In the first group of experiments, the key agreement computation overhead of different protocols was applied on the Arduino platform. Note that each result is the average of 100 tests. As shown in Figure 3, the time cost of our protocol is larger than the protocols proposed by Tarun et al. [24], Alamr et al. [28], Shen et al. [13], and Park et al. [14], but significantly less than the protocols proposed by Butun et al. [17] and Rathore et al. [22]. Considering the security of our protocol, the computation cost of key agreement is acceptable for many smart home systems.

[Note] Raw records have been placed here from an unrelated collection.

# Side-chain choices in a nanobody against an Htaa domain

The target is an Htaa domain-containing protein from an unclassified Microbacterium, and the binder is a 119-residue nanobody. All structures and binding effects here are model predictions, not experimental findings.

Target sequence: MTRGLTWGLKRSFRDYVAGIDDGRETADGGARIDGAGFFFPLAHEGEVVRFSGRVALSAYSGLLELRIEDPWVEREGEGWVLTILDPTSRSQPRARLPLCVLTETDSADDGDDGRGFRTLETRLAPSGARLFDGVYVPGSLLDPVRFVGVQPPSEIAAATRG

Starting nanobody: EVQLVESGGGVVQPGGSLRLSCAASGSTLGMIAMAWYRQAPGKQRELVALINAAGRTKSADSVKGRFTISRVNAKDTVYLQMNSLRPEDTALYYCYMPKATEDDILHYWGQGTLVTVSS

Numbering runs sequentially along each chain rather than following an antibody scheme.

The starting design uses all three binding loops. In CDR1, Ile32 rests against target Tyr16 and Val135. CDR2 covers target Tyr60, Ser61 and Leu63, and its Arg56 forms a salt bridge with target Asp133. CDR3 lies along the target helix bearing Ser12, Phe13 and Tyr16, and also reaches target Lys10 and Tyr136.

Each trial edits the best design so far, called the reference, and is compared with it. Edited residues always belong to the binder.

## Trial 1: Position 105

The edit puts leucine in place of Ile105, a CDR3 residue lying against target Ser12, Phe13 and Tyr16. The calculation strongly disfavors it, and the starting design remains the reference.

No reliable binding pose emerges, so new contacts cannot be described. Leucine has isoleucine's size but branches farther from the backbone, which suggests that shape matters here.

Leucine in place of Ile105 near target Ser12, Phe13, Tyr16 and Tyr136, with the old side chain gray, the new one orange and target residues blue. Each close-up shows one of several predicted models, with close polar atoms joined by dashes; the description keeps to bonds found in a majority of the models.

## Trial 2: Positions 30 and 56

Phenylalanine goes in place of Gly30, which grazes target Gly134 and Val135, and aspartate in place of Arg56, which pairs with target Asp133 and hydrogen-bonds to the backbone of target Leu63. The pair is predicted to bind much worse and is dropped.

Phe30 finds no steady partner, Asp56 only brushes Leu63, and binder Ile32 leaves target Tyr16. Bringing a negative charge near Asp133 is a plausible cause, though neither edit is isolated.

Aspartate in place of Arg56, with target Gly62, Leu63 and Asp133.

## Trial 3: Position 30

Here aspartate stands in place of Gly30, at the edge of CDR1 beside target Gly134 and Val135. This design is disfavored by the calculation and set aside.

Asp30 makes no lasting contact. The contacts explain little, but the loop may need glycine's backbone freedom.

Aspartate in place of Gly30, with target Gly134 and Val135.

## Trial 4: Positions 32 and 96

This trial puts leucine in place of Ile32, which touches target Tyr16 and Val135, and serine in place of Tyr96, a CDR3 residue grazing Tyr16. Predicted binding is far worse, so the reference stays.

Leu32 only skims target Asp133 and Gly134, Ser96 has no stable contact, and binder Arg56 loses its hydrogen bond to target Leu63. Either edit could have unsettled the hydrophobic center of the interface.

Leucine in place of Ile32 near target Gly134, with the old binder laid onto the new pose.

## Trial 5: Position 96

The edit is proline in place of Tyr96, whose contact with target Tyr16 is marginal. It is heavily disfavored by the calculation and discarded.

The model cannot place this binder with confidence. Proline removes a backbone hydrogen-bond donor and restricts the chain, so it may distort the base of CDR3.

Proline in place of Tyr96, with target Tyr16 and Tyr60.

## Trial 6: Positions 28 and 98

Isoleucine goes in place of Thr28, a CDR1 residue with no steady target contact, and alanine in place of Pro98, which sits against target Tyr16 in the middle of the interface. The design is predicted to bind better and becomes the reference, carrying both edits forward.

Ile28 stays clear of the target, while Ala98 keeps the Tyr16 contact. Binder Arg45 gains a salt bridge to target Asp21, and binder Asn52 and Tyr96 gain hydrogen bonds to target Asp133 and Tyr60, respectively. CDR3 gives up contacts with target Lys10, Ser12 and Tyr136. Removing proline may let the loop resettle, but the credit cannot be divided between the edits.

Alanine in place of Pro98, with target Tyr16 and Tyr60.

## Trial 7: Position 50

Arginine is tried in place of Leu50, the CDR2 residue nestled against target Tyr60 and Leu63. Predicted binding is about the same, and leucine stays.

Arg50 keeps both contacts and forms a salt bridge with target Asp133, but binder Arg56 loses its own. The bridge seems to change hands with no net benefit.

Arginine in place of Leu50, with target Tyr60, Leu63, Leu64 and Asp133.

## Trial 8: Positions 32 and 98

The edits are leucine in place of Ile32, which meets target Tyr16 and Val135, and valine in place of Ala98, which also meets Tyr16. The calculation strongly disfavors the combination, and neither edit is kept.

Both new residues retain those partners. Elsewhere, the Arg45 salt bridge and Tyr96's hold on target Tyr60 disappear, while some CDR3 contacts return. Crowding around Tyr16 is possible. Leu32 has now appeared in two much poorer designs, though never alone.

In the second group of experiments, we examined how the time cost of data transmission changes with the increase in data size. The time cost includes the authentication time, the key agreement time, encryption time, and decryption time. Here, advanced encryption standard was adopted as the encryption algorithm. The average time cost for 100 tests is shown in Figure 4. With the increase in data size, the time consumption of our protocol is much lower than Butun’s protocol [14]. This experiment showed that our lightweight protocol can work in the smart home environment better than Butun’s protocol.

6. Conclusions

In this paper, a lightweight one-way authentication and key agreement protocol based on CRT and ECDH in smart homes is presented. Firstly, one-way hash authentication, which provides enough security for the authentication, is adopted to reduce computational and memory storage costs. Then, the Chinese Remainder Theorem is introduced to enhance the security of the original ECDH key agreement. Finally, the security analysis, performance analysis, and experiments showed that our protocol is secure and more suitable for the constrained devices in smart homes than some existing protocols. As a result, our proposed protocol provides high security and low communication and computation costs, thus can be implemented in smart home systems.